#### PROBLEM REQUIREMENTS:
If a line includes "that", copy it out of the entries.

+++

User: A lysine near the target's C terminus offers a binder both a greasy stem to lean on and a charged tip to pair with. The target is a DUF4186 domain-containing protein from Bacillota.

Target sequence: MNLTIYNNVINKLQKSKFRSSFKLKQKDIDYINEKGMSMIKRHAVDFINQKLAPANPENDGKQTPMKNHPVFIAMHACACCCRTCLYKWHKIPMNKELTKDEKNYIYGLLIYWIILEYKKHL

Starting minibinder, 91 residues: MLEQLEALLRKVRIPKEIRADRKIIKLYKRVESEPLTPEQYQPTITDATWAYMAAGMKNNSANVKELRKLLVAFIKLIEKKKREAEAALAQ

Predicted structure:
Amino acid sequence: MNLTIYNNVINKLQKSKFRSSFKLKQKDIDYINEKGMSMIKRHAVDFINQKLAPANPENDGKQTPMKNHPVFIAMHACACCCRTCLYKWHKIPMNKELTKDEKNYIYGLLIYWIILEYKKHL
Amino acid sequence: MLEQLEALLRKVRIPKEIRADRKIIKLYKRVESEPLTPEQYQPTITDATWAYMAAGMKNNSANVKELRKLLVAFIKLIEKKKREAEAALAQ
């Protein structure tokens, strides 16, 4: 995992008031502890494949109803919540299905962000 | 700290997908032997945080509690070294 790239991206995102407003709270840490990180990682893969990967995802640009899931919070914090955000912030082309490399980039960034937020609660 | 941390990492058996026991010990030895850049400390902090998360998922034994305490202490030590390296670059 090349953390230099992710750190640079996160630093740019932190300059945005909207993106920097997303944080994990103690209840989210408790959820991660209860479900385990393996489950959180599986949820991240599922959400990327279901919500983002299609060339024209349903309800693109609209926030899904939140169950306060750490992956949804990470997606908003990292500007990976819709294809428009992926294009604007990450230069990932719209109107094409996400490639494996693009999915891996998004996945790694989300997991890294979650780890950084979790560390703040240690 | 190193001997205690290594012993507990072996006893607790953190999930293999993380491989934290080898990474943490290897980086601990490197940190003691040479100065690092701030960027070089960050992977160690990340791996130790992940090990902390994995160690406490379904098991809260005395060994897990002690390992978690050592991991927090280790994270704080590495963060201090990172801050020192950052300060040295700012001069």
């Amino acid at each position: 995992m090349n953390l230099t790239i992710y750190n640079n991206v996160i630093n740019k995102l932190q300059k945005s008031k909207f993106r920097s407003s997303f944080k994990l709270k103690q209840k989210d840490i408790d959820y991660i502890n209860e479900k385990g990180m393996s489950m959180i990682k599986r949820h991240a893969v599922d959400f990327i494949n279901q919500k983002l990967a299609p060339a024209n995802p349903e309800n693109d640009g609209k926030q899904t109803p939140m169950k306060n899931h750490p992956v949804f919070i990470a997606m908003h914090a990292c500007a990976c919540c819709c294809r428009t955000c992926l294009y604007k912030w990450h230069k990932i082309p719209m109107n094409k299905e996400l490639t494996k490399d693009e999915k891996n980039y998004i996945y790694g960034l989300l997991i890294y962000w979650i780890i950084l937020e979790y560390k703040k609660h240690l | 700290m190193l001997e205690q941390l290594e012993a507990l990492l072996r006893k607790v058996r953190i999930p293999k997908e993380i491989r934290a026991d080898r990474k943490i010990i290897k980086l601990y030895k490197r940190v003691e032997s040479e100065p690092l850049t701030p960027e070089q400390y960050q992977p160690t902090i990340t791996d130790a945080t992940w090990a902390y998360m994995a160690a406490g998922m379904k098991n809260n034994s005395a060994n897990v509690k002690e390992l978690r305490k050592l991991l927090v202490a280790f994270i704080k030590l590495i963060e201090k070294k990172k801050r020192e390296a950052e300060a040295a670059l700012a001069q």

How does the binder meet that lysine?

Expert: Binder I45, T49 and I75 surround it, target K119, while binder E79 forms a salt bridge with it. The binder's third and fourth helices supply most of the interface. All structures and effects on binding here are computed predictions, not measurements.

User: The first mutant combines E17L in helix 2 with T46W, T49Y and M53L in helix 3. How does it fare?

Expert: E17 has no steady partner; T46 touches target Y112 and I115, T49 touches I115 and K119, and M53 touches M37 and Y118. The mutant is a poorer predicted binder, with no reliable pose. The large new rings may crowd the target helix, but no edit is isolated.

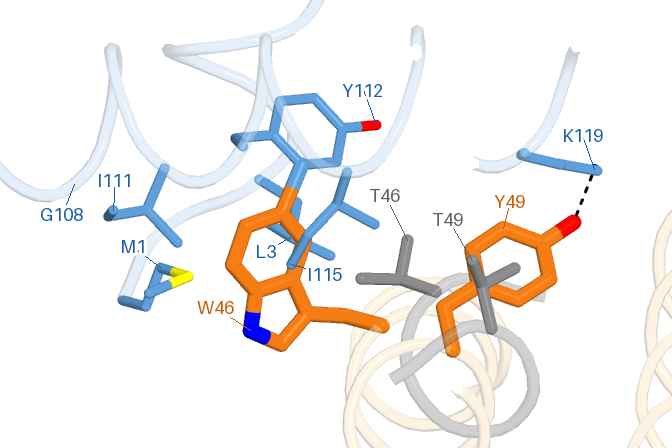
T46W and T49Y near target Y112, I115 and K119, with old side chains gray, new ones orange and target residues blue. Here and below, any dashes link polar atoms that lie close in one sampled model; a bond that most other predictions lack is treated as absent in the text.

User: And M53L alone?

+++

#### EXERCISE OUTPUT:
How does the binder meet that lysine?
T46W and T49Y near target Y112, I115 and K119, with old side chains gray, new ones orange and target residues blue. Here and below, any dashes link polar atoms that lie close in one sampled model; a bond that most other predictions lack is treated as absent in the text.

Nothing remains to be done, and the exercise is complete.